[AVAILABLE DATA Boundary: Start]
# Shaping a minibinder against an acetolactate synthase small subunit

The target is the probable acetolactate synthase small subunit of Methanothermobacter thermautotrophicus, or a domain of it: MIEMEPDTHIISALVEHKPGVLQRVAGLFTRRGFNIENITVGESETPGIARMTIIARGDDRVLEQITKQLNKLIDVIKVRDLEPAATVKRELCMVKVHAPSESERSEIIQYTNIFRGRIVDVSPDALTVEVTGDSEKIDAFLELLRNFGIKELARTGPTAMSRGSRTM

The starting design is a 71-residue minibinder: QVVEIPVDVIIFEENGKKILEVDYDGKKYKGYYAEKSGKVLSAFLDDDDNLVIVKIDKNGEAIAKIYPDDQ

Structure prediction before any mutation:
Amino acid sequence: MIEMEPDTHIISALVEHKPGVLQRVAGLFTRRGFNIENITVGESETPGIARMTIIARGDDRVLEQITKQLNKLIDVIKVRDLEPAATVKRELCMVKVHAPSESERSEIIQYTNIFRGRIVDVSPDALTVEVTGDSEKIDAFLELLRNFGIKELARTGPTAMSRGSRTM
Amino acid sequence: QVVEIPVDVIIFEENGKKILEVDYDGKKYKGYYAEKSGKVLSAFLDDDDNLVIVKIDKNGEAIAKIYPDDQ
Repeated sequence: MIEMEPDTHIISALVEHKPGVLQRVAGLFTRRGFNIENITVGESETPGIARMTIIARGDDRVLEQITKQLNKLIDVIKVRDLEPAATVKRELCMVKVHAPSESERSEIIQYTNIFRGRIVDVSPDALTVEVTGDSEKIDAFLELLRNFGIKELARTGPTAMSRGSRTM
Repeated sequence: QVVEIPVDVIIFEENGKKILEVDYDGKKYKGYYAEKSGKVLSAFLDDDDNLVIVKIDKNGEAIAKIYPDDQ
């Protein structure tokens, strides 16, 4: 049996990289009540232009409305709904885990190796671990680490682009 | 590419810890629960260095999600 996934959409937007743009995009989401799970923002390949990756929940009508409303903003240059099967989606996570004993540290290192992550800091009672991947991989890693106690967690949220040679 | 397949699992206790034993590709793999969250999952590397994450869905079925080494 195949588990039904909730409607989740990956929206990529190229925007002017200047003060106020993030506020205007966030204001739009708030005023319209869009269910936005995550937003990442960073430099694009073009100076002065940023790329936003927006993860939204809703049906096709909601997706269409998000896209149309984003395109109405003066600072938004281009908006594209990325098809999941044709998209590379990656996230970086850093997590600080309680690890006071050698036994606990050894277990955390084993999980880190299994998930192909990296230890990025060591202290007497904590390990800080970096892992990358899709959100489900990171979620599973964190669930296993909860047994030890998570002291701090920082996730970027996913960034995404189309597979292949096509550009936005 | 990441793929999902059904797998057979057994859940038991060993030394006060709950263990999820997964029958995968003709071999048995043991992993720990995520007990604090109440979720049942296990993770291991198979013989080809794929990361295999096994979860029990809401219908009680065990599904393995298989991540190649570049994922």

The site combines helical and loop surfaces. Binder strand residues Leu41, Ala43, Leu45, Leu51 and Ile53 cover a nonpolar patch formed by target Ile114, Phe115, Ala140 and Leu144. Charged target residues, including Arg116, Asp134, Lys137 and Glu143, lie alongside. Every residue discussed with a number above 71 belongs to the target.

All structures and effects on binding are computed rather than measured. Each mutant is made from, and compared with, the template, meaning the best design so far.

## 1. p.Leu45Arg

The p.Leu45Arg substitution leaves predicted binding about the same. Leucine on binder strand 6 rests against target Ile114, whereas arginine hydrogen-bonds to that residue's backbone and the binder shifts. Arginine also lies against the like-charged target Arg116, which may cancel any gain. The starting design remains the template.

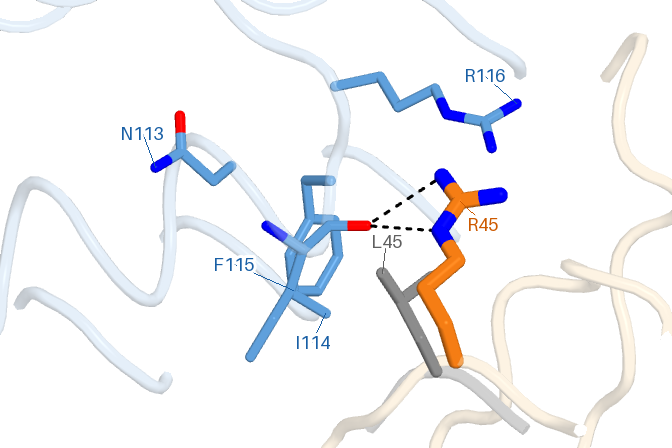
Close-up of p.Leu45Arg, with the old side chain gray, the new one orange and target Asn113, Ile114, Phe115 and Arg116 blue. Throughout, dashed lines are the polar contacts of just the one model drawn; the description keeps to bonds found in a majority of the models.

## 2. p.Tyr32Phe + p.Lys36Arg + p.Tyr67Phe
[AVAILABLE DATA Boundary: End]
[AVAILABLE DATA Boundary: Start]
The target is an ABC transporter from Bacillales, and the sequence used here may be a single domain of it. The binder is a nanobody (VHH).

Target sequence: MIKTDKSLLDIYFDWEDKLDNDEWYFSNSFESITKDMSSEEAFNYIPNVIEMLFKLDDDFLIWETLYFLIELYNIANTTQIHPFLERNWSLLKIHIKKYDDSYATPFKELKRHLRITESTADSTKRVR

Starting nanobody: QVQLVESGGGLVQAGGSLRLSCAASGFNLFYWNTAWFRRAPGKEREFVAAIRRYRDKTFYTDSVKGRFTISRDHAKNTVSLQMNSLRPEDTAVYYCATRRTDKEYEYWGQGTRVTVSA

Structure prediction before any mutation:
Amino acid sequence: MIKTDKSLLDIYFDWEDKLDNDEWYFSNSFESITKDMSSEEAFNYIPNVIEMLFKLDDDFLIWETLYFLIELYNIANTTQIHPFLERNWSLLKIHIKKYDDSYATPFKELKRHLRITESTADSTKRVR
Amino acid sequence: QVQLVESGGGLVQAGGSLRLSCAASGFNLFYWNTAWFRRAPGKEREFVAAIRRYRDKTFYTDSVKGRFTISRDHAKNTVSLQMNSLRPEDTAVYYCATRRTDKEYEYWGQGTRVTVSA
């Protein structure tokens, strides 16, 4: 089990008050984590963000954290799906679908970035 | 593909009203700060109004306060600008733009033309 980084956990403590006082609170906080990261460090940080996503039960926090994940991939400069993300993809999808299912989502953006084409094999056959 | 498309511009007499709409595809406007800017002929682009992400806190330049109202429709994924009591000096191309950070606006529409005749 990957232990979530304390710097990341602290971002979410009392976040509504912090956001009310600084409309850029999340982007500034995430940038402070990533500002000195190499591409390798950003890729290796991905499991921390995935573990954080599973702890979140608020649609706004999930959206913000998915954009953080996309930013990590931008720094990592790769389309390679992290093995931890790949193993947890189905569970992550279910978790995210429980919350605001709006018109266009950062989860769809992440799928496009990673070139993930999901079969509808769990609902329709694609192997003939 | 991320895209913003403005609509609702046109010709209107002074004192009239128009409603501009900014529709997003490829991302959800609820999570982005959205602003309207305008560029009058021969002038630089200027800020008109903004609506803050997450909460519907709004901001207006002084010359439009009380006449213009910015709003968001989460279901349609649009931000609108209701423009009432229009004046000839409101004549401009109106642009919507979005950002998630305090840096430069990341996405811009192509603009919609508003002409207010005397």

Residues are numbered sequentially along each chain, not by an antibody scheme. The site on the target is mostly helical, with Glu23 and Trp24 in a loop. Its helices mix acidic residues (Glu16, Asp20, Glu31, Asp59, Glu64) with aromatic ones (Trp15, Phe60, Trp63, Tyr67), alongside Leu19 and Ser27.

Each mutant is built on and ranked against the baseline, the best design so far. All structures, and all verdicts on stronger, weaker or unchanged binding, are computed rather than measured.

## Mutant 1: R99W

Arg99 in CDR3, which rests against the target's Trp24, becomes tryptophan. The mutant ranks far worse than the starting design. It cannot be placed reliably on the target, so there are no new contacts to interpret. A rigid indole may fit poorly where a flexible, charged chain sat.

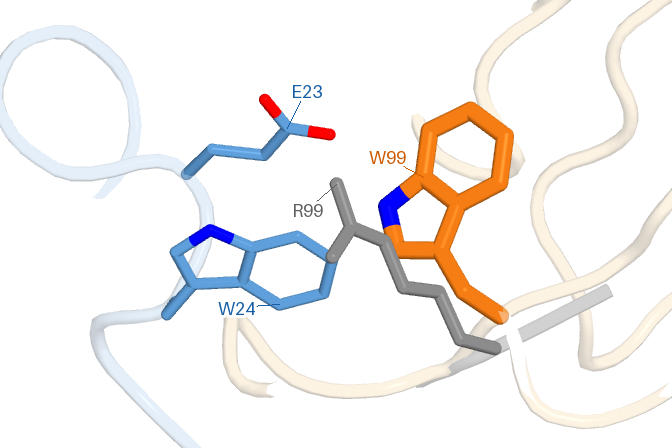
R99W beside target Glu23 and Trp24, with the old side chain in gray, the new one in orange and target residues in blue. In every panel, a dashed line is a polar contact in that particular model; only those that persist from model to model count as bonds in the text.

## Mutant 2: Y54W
[AVAILABLE DATA Boundary: End]
■ **PROBLEM DETAILS**: Work out how many lines in the records above contain the word "MIEMEPDTHIISALVEHKPGVLQRVAGLFTRRGFNIENITVGESETPGIARMTIIARGDDRVLEQITKQLNKLIDVIKVRDLEPAATVKRELCMVKVHAPSESERSEIIQYTNIFRGRIVDVSPDALTVEVTGDSEKIDAFLELLRNFGIKELARTGPTAMSRGSRTM". State only that number.

■ **RESULT OF THIS TASK**: 3